* TRY IT: Would you output the following records verbatim and skip the images in them?

▬▬▬

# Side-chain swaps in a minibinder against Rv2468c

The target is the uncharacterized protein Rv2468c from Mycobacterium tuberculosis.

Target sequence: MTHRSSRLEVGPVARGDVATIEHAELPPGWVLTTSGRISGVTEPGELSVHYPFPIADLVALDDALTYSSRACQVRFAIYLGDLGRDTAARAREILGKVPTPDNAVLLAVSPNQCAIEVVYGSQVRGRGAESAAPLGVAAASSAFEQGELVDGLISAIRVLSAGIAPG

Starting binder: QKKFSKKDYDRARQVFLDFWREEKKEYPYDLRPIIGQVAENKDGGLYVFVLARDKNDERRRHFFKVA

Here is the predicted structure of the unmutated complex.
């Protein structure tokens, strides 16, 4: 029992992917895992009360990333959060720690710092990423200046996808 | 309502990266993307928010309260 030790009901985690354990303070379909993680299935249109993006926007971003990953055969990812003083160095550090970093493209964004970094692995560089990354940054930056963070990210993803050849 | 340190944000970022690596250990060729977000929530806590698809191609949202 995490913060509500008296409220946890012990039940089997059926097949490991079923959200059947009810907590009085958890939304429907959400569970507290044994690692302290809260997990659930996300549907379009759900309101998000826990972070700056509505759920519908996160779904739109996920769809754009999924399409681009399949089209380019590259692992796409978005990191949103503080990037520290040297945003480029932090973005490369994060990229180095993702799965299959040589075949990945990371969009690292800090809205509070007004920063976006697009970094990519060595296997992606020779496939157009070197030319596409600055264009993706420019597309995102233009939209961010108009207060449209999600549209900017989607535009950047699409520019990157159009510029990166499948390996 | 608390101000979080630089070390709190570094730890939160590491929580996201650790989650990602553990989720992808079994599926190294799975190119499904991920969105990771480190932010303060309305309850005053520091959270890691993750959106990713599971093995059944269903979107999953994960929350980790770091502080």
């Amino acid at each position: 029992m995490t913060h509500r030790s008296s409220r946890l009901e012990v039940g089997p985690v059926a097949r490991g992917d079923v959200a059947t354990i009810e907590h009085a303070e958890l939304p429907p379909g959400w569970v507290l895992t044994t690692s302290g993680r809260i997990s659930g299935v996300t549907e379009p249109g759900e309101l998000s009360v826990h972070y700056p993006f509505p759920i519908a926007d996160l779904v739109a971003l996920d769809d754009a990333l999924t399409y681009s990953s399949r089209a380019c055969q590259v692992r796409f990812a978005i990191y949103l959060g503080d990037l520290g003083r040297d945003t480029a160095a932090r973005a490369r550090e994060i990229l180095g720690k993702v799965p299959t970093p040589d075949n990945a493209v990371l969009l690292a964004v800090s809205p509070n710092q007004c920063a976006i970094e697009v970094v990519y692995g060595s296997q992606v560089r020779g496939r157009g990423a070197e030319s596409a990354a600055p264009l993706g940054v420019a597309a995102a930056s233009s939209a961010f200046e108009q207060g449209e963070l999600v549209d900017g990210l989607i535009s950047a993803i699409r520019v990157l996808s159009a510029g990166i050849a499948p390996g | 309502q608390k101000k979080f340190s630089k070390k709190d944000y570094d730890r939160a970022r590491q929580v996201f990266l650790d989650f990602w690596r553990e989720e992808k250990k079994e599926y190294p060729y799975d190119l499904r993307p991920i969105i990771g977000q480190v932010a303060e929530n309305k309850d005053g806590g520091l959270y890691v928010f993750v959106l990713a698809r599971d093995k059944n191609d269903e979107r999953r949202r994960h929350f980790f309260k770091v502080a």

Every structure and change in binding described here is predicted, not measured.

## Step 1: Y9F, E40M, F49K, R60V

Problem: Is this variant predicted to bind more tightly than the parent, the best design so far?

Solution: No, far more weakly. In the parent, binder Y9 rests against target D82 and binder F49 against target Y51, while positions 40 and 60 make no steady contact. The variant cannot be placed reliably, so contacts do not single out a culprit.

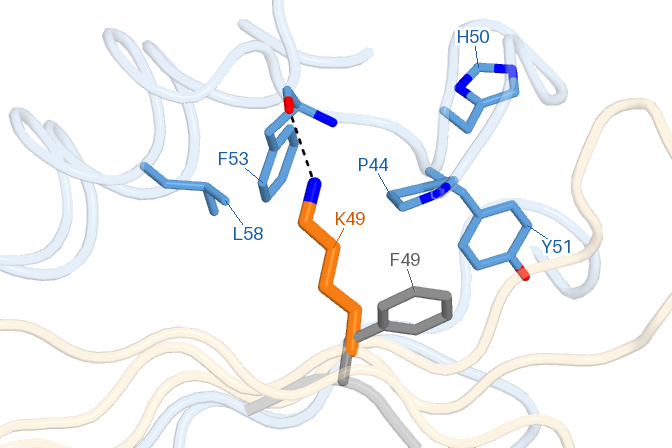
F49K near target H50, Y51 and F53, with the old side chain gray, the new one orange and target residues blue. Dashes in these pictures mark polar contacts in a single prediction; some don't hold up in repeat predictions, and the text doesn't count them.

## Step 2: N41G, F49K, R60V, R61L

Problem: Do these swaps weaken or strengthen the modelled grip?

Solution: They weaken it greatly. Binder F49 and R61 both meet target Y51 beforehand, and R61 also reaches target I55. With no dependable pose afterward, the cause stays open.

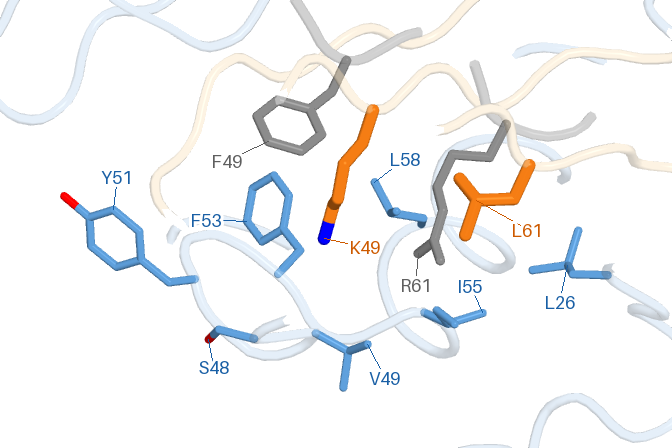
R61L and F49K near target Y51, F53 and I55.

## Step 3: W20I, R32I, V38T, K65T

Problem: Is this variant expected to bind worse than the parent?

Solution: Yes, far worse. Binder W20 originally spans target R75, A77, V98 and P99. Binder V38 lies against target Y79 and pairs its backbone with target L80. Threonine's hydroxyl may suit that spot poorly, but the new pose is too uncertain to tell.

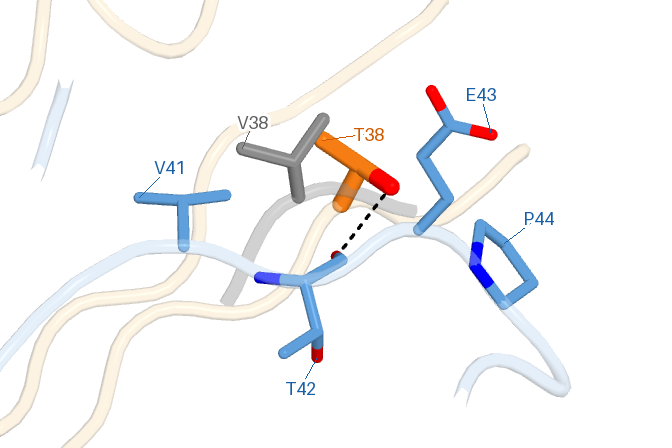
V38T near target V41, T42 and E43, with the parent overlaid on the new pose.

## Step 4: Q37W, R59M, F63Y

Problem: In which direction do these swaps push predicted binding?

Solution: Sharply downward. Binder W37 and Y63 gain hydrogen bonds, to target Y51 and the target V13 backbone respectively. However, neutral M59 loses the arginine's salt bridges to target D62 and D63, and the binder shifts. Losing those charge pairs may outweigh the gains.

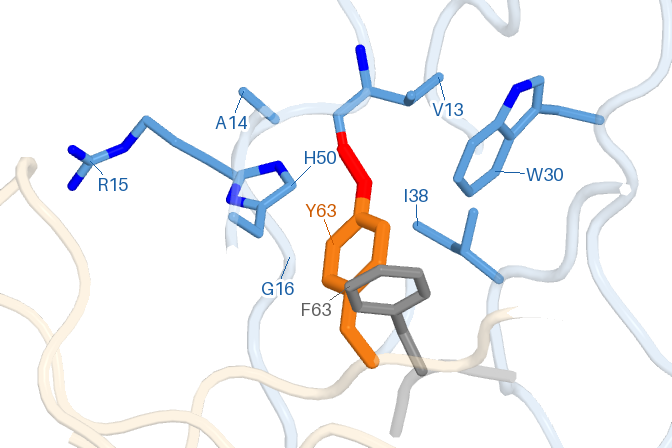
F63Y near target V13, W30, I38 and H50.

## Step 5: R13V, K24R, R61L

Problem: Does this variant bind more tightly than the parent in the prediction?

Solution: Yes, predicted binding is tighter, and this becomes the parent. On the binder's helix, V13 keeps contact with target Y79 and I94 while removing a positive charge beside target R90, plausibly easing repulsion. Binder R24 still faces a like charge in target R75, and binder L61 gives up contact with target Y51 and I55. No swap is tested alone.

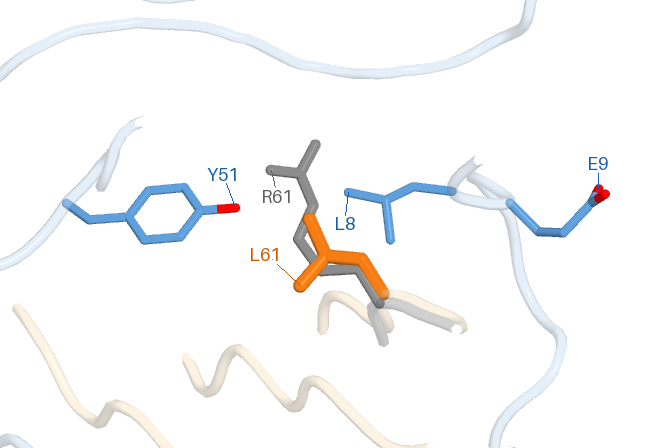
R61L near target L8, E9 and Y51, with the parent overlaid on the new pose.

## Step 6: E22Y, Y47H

▬▬▬

* FINISHED TASK:
# Side-chain swaps in a minibinder against Rv2468c

The target is the uncharacterized protein Rv2468c from Mycobacterium tuberculosis.

Target sequence: MTHRSSRLEVGPVARGDVATIEHAELPPGWVLTTSGRISGVTEPGELSVHYPFPIADLVALDDALTYSSRACQVRFAIYLGDLGRDTAARAREILGKVPTPDNAVLLAVSPNQCAIEVVYGSQVRGRGAESAAPLGVAAASSAFEQGELVDGLISAIRVLSAGIAPG

Starting binder: QKKFSKKDYDRARQVFLDFWREEKKEYPYDLRPIIGQVAENKDGGLYVFVLARDKNDERRRHFFKVA

Here is the predicted structure of the unmutated complex.
């Protein structure tokens, strides 16, 4: 029992992917895992009360990333959060720690710092990423200046996808 | 309502990266993307928010309260 030790009901985690354990303070379909993680299935249109993006926007971003990953055969990812003083160095550090970093493209964004970094692995560089990354940054930056963070990210993803050849 | 340190944000970022690596250990060729977000929530806590698809191609949202 995490913060509500008296409220946890012990039940089997059926097949490991079923959200059947009810907590009085958890939304429907959400569970507290044994690692302290809260997990659930996300549907379009759900309101998000826990972070700056509505759920519908996160779904739109996920769809754009999924399409681009399949089209380019590259692992796409978005990191949103503080990037520290040297945003480029932090973005490369994060990229180095993702799965299959040589075949990945990371969009690292800090809205509070007004920063976006697009970094990519060595296997992606020779496939157009070197030319596409600055264009993706420019597309995102233009939209961010108009207060449209999600549209900017989607535009950047699409520019990157159009510029990166499948390996 | 608390101000979080630089070390709190570094730890939160590491929580996201650790989650990602553990989720992808079994599926190294799975190119499904991920969105990771480190932010303060309305309850005053520091959270890691993750959106990713599971093995059944269903979107999953994960929350980790770091502080």
């Amino acid at each position: 029992m995490t913060h509500r030790s008296s409220r946890l009901e012990v039940g089997p985690v059926a097949r490991g992917d079923v959200a059947t354990i009810e907590h009085a303070e958890l939304p429907p379909g959400w569970v507290l895992t044994t690692s302290g993680r809260i997990s659930g299935v996300t549907e379009p249109g759900e309101l998000s009360v826990h972070y700056p993006f509505p759920i519908a926007d996160l779904v739109a971003l996920d769809d754009a990333l999924t399409y681009s990953s399949r089209a380019c055969q590259v692992r796409f990812a978005i990191y949103l959060g503080d990037l520290g003083r040297d945003t480029a160095a932090r973005a490369r550090e994060i990229l180095g720690k993702v799965p299959t970093p040589d075949n990945a493209v990371l969009l690292a964004v800090s809205p509070n710092q007004c920063a976006i970094e697009v970094v990519y692995g060595s296997q992606v560089r020779g496939r157009g990423a070197e030319s596409a990354a600055p264009l993706g940054v420019a597309a995102a930056s233009s939209a961010f200046e108009q207060g449209e963070l999600v549209d900017g990210l989607i535009s950047a993803i699409r520019v990157l996808s159009a510029g990166i050849a499948p390996g | 309502q608390k101000k979080f340190s630089k070390k709190d944000y570094d730890r939160a970022r590491q929580v996201f990266l650790d989650f990602w690596r553990e989720e992808k250990k079994e599926y190294p060729y799975d190119l499904r993307p991920i969105i990771g977000q480190v932010a303060e929530n309305k309850d005053g806590g520091l959270y890691v928010f993750v959106l990713a698809r599971d093995k059944n191609d269903e979107r999953r949202r994960h929350f980790f309260k770091v502080a």

Every structure and change in binding described here is predicted, not measured.

## Step 1: Y9F, E40M, F49K, R60V

Problem: Is this variant predicted to bind more tightly than the parent, the best design so far?

Solution: No, far more weakly. In the parent, binder Y9 rests against target D82 and binder F49 against target Y51, while positions 40 and 60 make no steady contact. The variant cannot be placed reliably, so contacts do not single out a culprit.

F49K near target H50, Y51 and F53, with the old side chain gray, the new one orange and target residues blue. Dashes in these pictures mark polar contacts in a single prediction; some don't hold up in repeat predictions, and the text doesn't count them.

## Step 2: N41G, F49K, R60V, R61L

Problem: Do these swaps weaken or strengthen the modelled grip?

Solution: They weaken it greatly. Binder F49 and R61 both meet target Y51 beforehand, and R61 also reaches target I55. With no dependable pose afterward, the cause stays open.

R61L and F49K near target Y51, F53 and I55.

## Step 3: W20I, R32I, V38T, K65T

Problem: Is this variant expected to bind worse than the parent?

Solution: Yes, far worse. Binder W20 originally spans target R75, A77, V98 and P99. Binder V38 lies against target Y79 and pairs its backbone with target L80. Threonine's hydroxyl may suit that spot poorly, but the new pose is too uncertain to tell.

V38T near target V41, T42 and E43, with the parent overlaid on the new pose.

## Step 4: Q37W, R59M, F63Y

Problem: In which direction do these swaps push predicted binding?

Solution: Sharply downward. Binder W37 and Y63 gain hydrogen bonds, to target Y51 and the target V13 backbone respectively. However, neutral M59 loses the arginine's salt bridges to target D62 and D63, and the binder shifts. Losing those charge pairs may outweigh the gains.

F63Y near target V13, W30, I38 and H50.

## Step 5: R13V, K24R, R61L

Problem: Does this variant bind more tightly than the parent in the prediction?

Solution: Yes, predicted binding is tighter, and this becomes the parent. On the binder's helix, V13 keeps contact with target Y79 and I94 while removing a positive charge beside target R90, plausibly easing repulsion. Binder R24 still faces a like charge in target R75, and binder L61 gives up contact with target Y51 and I55. No swap is tested alone.

R61L near target L8, E9 and Y51, with the parent overlaid on the new pose.

## Step 6: E22Y, Y47H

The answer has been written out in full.